“No recovery for U.S. property markets…"


“No recovery for U.S. property markets until 2017.” That’s what Reuters reported on June 22, 2009.

U.S. commercial real estate values were feared to fall another 50% from the peak in 2007. Building prices were feared to take six to eight years to recover.

Commercial markets were deteriorating at an incredible rate as rents dried up, as demand plummeted. There was no stability.

It was bad. No one in his or her right mind was touching commercial property.

Nearly $73 billion worth of commercial real estate loans were in distress. Even Dallas Fed president Richard Fisher believed, “problems in the financial industry and commercial real estate have the potential to intensify.”

Vacancies were rocketing higher. Millions of square feet of space were under construction.
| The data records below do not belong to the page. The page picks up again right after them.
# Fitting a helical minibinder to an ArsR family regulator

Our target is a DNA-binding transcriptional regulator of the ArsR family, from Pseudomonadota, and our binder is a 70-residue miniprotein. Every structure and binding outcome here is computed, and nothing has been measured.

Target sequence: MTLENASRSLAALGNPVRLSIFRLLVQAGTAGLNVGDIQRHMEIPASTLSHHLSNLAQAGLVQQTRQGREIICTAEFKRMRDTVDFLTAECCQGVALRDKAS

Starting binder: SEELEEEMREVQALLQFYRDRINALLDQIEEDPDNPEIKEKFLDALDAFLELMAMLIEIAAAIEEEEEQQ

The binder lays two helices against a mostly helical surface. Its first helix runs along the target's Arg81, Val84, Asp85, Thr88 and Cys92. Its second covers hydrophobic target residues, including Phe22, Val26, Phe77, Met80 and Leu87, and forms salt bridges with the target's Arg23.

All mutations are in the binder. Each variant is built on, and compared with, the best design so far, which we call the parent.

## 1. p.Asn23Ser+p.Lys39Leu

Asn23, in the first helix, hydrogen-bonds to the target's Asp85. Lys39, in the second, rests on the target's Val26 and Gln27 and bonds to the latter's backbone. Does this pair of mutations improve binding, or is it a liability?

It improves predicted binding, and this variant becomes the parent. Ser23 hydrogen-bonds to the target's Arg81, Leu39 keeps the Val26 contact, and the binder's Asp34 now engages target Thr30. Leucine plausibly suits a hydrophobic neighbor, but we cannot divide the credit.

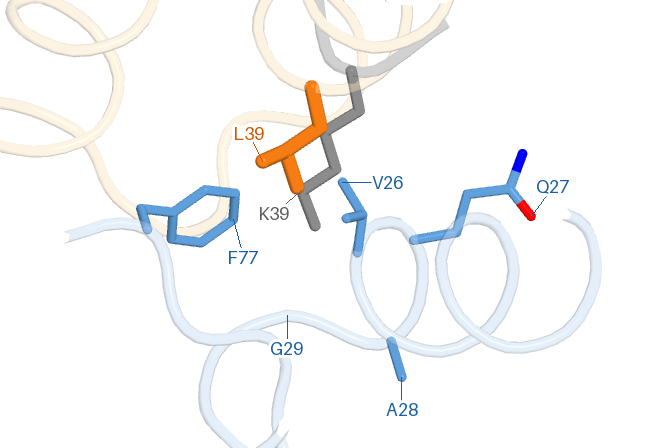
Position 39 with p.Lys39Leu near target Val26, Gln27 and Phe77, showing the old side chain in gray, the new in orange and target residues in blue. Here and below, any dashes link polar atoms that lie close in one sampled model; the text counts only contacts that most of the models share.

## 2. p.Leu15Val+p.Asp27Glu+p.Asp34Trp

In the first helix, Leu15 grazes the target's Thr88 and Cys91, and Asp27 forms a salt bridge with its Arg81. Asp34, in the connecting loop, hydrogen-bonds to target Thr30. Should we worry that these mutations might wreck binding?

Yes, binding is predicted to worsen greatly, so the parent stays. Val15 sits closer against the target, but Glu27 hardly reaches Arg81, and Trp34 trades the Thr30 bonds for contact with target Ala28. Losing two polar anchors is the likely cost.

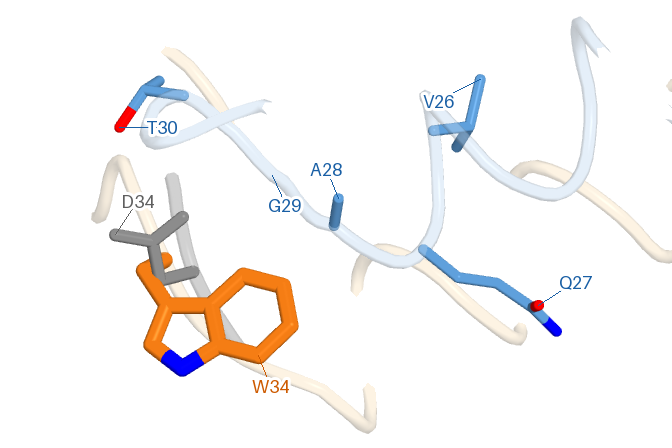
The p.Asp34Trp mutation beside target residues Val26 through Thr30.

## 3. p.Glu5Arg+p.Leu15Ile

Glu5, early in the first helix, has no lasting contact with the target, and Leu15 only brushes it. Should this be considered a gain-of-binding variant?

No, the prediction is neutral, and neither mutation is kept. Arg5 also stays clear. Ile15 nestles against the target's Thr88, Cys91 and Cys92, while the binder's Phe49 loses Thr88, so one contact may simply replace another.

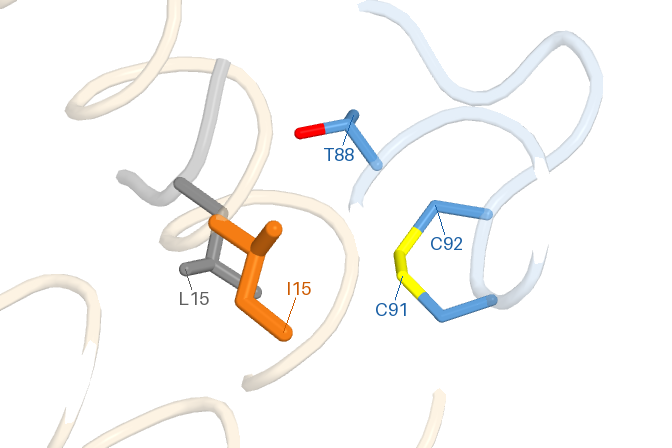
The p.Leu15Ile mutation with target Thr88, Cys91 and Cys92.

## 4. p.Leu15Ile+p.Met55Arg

It was chaos.

But we’ve seen more than just a recovery.

Before 2017 even rolls around, we’ve seen a boom that some think is overdone, over-inflated in bubble territory.
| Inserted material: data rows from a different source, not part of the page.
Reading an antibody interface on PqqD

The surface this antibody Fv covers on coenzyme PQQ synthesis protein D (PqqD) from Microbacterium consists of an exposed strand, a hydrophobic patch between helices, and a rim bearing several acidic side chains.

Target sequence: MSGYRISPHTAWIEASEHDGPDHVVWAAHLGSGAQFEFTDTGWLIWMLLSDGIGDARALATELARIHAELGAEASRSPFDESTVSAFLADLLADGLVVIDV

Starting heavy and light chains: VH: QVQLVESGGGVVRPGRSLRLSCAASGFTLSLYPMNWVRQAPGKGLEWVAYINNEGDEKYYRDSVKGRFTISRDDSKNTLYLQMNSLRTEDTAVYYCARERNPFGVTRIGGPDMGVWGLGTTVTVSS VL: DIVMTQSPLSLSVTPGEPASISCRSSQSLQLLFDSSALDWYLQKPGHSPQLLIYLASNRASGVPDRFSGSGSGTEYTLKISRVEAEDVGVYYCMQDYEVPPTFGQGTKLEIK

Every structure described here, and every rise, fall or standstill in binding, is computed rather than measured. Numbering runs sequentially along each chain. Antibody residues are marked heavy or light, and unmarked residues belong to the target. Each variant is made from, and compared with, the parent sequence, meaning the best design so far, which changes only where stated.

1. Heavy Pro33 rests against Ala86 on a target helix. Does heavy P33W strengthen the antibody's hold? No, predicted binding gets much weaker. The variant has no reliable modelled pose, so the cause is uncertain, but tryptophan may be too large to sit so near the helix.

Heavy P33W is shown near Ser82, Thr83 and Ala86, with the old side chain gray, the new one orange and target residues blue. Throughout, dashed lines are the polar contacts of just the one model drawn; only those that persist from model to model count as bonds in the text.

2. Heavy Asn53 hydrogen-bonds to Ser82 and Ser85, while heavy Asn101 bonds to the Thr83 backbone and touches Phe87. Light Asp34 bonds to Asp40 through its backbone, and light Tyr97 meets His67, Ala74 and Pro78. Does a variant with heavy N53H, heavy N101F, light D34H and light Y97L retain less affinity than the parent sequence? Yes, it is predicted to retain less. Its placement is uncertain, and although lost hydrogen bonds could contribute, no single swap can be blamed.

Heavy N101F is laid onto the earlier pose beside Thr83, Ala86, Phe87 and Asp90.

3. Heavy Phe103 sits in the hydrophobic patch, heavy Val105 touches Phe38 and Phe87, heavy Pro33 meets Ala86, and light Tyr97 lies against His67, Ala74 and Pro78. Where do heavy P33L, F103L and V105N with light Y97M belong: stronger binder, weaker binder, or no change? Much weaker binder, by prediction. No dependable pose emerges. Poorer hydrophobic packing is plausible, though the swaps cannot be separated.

But given the demand, the reward, the money being spent on property, the recovery is far from over.

In fact, in the first half of 2015, global investment in real estate has reached its highest level since 2007 thanks to deals in the U.S, most notably New York City, according to CBRE.

New York City alone attracted more than $40.1 billion in the first half of the year, accounting for 10% of the $407 billion spent globally. London attracted $19.4 billion. Los Angeles saw $19.3 billion.

Even more impressive, that $407 billion figure is 14% higher year over year.

There are no bubbles here, folks… just growth opportunity for those with patience.